Start of Data extract

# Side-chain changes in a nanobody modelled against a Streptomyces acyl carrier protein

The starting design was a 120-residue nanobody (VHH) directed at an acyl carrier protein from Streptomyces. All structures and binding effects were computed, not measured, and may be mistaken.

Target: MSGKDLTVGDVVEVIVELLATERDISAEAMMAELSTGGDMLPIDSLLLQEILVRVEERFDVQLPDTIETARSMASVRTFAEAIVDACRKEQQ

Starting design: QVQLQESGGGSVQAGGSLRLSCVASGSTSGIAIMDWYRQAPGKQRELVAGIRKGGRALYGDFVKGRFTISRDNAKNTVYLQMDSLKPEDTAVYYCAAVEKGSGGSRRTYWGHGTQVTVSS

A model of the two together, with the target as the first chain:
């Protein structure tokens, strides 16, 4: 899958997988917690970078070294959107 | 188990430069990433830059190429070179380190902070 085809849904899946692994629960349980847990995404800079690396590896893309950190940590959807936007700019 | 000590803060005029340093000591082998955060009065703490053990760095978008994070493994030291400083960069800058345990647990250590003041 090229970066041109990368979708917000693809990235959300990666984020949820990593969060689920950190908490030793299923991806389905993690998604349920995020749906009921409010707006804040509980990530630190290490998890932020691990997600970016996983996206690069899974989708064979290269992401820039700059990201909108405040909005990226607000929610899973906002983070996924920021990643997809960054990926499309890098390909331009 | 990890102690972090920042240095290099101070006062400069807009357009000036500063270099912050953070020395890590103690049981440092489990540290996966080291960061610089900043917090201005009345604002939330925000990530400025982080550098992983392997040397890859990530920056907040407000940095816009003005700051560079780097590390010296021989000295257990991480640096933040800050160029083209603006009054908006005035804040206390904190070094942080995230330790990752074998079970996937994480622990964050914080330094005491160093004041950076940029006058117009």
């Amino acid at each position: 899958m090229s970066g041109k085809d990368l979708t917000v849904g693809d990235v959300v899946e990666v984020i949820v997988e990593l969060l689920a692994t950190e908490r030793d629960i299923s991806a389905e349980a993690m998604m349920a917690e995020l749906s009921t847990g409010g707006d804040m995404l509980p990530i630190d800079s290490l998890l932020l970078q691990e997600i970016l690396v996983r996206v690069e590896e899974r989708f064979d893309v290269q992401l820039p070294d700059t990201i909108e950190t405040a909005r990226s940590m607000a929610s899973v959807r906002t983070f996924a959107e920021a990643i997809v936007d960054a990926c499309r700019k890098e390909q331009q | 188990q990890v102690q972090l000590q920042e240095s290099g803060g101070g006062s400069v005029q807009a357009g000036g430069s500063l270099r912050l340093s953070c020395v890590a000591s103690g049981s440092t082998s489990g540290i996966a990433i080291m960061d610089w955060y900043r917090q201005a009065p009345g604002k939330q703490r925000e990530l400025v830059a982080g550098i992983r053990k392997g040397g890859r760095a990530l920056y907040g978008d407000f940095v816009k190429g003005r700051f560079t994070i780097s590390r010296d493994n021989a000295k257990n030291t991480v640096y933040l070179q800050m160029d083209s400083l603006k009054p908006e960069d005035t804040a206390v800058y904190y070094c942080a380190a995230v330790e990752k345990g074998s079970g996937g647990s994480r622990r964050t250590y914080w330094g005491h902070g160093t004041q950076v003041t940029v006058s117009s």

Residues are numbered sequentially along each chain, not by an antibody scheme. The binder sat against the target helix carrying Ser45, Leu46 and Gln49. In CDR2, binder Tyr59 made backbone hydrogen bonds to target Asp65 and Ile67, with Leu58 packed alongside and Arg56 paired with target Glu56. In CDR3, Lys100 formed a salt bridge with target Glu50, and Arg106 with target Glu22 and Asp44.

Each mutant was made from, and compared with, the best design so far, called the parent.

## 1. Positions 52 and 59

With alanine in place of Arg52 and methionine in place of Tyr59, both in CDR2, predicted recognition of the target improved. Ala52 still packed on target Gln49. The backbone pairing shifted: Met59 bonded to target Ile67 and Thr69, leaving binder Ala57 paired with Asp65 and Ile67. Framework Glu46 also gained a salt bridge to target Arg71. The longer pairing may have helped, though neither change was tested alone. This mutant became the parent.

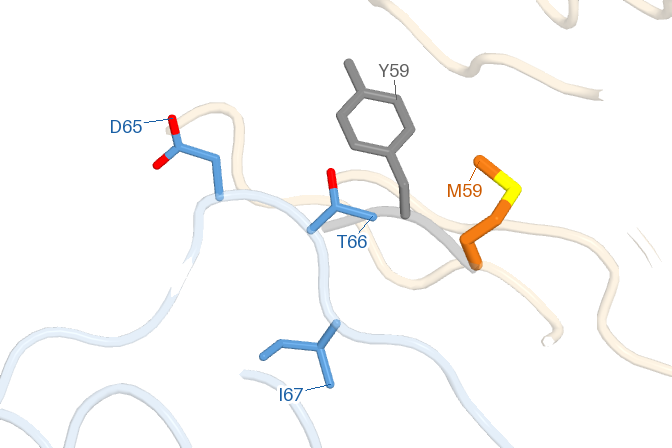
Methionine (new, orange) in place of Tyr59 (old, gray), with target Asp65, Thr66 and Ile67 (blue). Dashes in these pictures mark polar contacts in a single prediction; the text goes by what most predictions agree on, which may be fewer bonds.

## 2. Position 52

End of Data extract

For each line above that contains the word "backbone", give the line as it is written.

[Your response]:
Residues are numbered sequentially along each chain, not by an antibody scheme. The binder sat against the target helix carrying Ser45, Leu46 and Gln49. In CDR2, binder Tyr59 made backbone hydrogen bonds to target Asp65 and Ile67, with Leu58 packed alongside and Arg56 paired with target Glu56. In CDR3, Lys100 formed a salt bridge with target Glu50, and Arg106 with target Glu22 and Asp44.
With alanine in place of Arg52 and methionine in place of Tyr59, both in CDR2, predicted recognition of the target improved. Ala52 still packed on target Gln49. The backbone pairing shifted: Met59 bonded to target Ile67 and Thr69, leaving binder Ala57 paired with Asp65 and Ile67. Framework Glu46 also gained a salt bridge to target Arg71. The longer pairing may have helped, though neither change was tested alone. This mutant became the parent.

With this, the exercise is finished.